# TASK DESCRIPTION
Leave the pictures out, and print everything else in the records exactly.
═══ TASK INPUT ═══
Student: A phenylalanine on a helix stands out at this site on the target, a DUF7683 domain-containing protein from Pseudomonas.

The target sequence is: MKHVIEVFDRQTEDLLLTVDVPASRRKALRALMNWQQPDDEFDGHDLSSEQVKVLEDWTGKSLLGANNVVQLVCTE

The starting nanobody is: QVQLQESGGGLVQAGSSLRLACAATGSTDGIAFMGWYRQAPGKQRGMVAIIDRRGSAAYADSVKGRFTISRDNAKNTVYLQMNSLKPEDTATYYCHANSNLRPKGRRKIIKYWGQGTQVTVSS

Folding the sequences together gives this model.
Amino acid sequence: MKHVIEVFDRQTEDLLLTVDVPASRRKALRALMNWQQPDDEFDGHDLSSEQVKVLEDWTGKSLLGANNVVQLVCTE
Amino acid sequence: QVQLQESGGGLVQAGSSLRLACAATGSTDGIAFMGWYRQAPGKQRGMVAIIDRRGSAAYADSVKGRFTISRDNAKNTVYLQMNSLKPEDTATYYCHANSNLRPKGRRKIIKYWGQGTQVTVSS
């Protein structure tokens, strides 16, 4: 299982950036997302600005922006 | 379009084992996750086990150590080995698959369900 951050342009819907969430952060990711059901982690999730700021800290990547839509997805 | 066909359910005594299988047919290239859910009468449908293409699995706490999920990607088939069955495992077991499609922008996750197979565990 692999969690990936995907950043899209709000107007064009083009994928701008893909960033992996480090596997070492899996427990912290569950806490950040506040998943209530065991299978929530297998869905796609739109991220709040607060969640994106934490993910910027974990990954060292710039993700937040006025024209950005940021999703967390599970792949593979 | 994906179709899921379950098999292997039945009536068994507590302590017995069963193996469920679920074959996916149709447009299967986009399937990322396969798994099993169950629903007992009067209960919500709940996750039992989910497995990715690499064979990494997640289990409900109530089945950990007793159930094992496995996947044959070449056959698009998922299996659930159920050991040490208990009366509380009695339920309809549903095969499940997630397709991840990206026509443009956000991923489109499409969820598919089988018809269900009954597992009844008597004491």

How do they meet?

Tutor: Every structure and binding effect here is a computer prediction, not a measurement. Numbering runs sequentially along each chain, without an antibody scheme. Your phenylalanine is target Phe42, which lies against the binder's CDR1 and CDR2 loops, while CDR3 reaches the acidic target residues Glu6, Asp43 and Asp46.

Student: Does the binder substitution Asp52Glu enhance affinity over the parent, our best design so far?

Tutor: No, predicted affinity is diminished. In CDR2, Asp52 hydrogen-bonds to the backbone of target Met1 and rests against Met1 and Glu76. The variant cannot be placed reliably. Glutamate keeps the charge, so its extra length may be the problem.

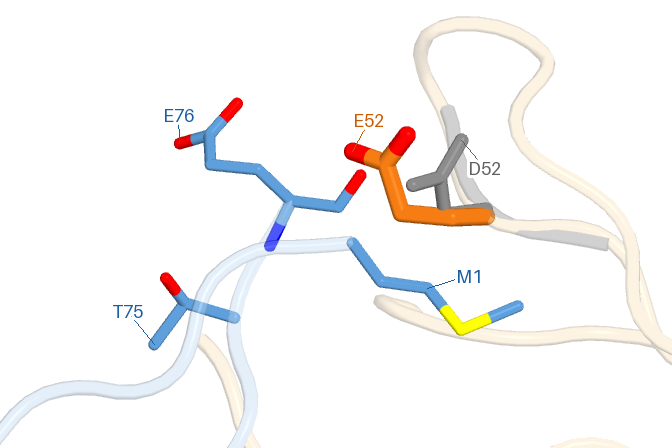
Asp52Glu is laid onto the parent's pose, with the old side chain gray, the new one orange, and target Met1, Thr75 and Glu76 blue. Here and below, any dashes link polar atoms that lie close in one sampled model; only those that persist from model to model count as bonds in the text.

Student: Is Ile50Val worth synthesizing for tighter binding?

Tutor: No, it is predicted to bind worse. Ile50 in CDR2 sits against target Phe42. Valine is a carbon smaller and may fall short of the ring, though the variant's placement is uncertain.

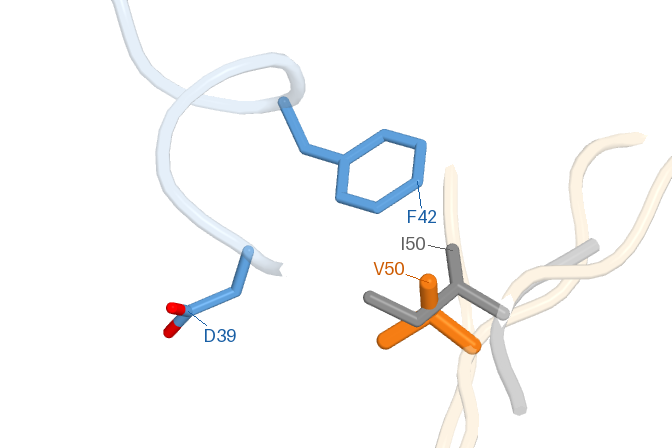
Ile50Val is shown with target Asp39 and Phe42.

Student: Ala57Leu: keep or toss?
═══
# REPLY TO THE TASK
Student: A phenylalanine on a helix stands out at this site on the target, a DUF7683 domain-containing protein from Pseudomonas.

The target sequence is: MKHVIEVFDRQTEDLLLTVDVPASRRKALRALMNWQQPDDEFDGHDLSSEQVKVLEDWTGKSLLGANNVVQLVCTE

The starting nanobody is: QVQLQESGGGLVQAGSSLRLACAATGSTDGIAFMGWYRQAPGKQRGMVAIIDRRGSAAYADSVKGRFTISRDNAKNTVYLQMNSLKPEDTATYYCHANSNLRPKGRRKIIKYWGQGTQVTVSS

Folding the sequences together gives this model.
Amino acid sequence: MKHVIEVFDRQTEDLLLTVDVPASRRKALRALMNWQQPDDEFDGHDLSSEQVKVLEDWTGKSLLGANNVVQLVCTE
Amino acid sequence: QVQLQESGGGLVQAGSSLRLACAATGSTDGIAFMGWYRQAPGKQRGMVAIIDRRGSAAYADSVKGRFTISRDNAKNTVYLQMNSLKPEDTATYYCHANSNLRPKGRRKIIKYWGQGTQVTVSS
């Protein structure tokens, strides 16, 4: 299982950036997302600005922006 | 379009084992996750086990150590080995698959369900 951050342009819907969430952060990711059901982690999730700021800290990547839509997805 | 066909359910005594299988047919290239859910009468449908293409699995706490999920990607088939069955495992077991499609922008996750197979565990 692999969690990936995907950043899209709000107007064009083009994928701008893909960033992996480090596997070492899996427990912290569950806490950040506040998943209530065991299978929530297998869905796609739109991220709040607060969640994106934490993910910027974990990954060292710039993700937040006025024209950005940021999703967390599970792949593979 | 994906179709899921379950098999292997039945009536068994507590302590017995069963193996469920679920074959996916149709447009299967986009399937990322396969798994099993169950629903007992009067209960919500709940996750039992989910497995990715690499064979990494997640289990409900109530089945950990007793159930094992496995996947044959070449056959698009998922299996659930159920050991040490208990009366509380009695339920309809549903095969499940997630397709991840990206026509443009956000991923489109499409969820598919089988018809269900009954597992009844008597004491």

How do they meet?

Tutor: Every structure and binding effect here is a computer prediction, not a measurement. Numbering runs sequentially along each chain, without an antibody scheme. Your phenylalanine is target Phe42, which lies against the binder's CDR1 and CDR2 loops, while CDR3 reaches the acidic target residues Glu6, Asp43 and Asp46.

Student: Does the binder substitution Asp52Glu enhance affinity over the parent, our best design so far?

Tutor: No, predicted affinity is diminished. In CDR2, Asp52 hydrogen-bonds to the backbone of target Met1 and rests against Met1 and Glu76. The variant cannot be placed reliably. Glutamate keeps the charge, so its extra length may be the problem.

Asp52Glu is laid onto the parent's pose, with the old side chain gray, the new one orange, and target Met1, Thr75 and Glu76 blue. Here and below, any dashes link polar atoms that lie close in one sampled model; only those that persist from model to model count as bonds in the text.

Student: Is Ile50Val worth synthesizing for tighter binding?

Tutor: No, it is predicted to bind worse. Ile50 in CDR2 sits against target Phe42. Valine is a carbon smaller and may fall short of the ring, though the variant's placement is uncertain.

Ile50Val is shown with target Asp39 and Phe42.

Student: Ala57Leu: keep or toss?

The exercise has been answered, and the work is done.